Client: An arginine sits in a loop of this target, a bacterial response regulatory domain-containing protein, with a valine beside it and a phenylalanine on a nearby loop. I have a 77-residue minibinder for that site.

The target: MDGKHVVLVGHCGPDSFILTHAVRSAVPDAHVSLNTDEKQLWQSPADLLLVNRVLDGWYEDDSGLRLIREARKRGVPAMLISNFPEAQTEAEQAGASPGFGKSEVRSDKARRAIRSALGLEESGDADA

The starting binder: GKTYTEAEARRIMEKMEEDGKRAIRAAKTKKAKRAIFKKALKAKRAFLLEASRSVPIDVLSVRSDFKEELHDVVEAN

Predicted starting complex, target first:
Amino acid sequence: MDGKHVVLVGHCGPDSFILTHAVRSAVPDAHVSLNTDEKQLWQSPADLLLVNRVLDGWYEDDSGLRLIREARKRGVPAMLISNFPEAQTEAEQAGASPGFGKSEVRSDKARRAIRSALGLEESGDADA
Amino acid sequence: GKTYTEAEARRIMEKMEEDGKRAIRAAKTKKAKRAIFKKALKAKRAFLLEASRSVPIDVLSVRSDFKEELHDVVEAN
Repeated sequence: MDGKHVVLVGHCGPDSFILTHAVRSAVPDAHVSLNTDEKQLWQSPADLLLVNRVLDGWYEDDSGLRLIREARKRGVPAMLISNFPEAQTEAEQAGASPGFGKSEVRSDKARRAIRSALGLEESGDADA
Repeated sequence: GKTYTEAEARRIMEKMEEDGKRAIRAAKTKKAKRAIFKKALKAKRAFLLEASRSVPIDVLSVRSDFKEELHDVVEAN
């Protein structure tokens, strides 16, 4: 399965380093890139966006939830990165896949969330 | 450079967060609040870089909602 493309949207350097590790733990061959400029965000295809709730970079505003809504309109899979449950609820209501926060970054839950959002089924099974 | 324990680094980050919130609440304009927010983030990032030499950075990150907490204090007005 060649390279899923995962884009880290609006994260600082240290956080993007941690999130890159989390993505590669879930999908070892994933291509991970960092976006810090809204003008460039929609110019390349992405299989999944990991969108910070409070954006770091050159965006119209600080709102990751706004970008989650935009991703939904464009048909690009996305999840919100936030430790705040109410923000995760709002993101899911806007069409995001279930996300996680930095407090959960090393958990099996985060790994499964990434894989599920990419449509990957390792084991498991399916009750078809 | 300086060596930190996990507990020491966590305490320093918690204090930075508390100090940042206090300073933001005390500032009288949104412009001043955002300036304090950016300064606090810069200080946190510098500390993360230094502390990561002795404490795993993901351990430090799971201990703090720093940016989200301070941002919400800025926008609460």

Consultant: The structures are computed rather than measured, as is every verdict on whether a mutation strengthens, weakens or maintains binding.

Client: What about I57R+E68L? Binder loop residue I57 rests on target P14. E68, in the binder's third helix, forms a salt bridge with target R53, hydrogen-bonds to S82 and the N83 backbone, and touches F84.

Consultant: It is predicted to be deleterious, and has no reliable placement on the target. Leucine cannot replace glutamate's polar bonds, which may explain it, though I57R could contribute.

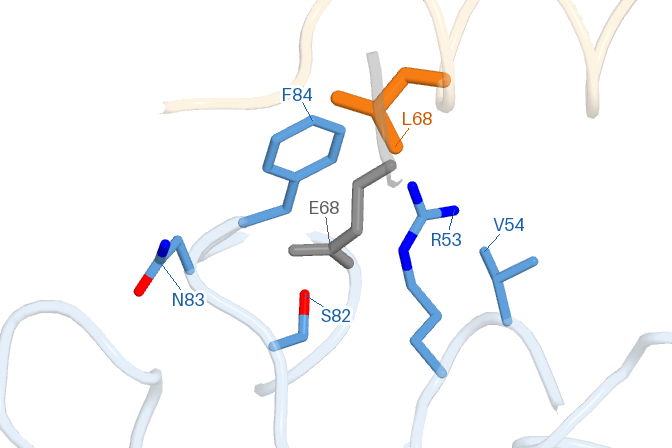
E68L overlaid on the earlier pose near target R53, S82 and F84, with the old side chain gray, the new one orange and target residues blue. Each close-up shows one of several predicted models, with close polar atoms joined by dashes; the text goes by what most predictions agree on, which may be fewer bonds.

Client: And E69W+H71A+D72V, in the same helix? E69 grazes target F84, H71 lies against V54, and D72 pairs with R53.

....

Required action:
Exactly how many lines in the listing above hold the string "acid"? State the number by itself.

Task output:
2